● **ENTRIES SHOWN**:

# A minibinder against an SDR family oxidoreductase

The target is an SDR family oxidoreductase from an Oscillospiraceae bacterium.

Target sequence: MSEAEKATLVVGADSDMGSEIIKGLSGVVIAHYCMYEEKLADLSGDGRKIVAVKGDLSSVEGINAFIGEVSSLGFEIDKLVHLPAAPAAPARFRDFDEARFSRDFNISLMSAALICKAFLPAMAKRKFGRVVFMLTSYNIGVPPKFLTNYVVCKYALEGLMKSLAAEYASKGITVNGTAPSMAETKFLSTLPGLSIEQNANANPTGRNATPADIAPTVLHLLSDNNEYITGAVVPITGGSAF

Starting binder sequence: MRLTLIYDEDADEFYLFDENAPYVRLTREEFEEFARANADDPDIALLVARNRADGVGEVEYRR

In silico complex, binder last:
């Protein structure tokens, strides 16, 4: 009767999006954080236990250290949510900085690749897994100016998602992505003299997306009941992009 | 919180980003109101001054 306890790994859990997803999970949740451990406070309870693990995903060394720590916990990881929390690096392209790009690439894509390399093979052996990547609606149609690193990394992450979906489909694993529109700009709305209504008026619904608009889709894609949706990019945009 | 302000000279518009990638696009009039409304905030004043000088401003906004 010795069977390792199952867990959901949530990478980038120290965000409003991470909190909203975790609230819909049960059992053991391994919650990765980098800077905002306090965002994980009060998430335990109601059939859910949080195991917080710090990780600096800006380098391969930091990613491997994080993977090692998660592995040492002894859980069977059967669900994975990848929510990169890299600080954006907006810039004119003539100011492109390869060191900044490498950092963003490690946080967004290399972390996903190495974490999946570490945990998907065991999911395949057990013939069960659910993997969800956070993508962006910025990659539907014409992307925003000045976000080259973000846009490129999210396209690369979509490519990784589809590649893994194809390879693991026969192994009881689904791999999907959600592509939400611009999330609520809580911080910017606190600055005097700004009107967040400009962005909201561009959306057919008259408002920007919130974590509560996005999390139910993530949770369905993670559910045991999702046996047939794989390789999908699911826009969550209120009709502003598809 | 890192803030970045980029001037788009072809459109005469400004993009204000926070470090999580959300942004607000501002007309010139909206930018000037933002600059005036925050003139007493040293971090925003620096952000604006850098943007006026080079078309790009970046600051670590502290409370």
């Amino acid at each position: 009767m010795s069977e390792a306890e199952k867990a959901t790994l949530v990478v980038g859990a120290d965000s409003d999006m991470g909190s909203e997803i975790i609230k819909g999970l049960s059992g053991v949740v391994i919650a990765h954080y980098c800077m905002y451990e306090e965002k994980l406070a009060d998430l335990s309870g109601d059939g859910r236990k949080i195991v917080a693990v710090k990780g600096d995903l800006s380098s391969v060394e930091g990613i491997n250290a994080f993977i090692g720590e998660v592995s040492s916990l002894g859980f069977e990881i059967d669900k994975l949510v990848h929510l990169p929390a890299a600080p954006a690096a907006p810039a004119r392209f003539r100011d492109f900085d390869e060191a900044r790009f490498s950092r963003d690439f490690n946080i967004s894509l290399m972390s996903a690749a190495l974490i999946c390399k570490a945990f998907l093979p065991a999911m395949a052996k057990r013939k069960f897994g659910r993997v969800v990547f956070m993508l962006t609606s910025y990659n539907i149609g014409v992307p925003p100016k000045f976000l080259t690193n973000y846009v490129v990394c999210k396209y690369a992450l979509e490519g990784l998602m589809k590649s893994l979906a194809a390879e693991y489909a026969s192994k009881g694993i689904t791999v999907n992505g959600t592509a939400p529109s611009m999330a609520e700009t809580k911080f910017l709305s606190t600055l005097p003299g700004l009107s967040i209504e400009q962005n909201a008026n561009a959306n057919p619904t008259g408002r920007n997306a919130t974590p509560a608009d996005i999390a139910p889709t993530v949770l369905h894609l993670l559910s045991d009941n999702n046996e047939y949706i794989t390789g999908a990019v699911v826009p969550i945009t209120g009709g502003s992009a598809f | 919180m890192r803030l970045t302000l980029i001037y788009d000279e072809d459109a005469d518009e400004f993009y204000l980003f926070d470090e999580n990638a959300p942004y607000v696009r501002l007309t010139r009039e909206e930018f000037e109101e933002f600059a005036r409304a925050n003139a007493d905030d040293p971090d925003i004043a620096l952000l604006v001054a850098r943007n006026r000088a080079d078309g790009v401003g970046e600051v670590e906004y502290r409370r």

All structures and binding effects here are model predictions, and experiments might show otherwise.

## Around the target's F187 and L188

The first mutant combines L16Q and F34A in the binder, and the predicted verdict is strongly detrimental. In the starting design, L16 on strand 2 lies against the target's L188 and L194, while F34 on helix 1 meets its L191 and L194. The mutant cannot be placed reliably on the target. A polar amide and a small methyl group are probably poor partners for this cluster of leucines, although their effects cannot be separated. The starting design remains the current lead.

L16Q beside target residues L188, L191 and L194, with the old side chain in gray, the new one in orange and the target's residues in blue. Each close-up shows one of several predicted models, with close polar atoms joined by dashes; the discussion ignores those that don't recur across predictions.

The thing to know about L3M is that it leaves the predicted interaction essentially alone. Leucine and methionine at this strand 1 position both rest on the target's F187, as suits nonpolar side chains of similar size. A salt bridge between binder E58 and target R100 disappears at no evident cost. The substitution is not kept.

● **HOW TO COMPLETE THIS TASK**: Retype word for word everything in the listing above from the line that holds "The target is" down to the line that holds "In silico complex, binder". Keep both end lines and leave out the rest.

● **EXPECTED ANSWER**:
The target is an SDR family oxidoreductase from an Oscillospiraceae bacterium.

Target sequence: MSEAEKATLVVGADSDMGSEIIKGLSGVVIAHYCMYEEKLADLSGDGRKIVAVKGDLSSVEGINAFIGEVSSLGFEIDKLVHLPAAPAAPARFRDFDEARFSRDFNISLMSAALICKAFLPAMAKRKFGRVVFMLTSYNIGVPPKFLTNYVVCKYALEGLMKSLAAEYASKGITVNGTAPSMAETKFLSTLPGLSIEQNANANPTGRNATPADIAPTVLHLLSDNNEYITGAVVPITGGSAF

Starting binder sequence: MRLTLIYDEDADEFYLFDENAPYVRLTREEFEEFARANADDPDIALLVARNRADGVGEVEYRR

In silico complex, binder last:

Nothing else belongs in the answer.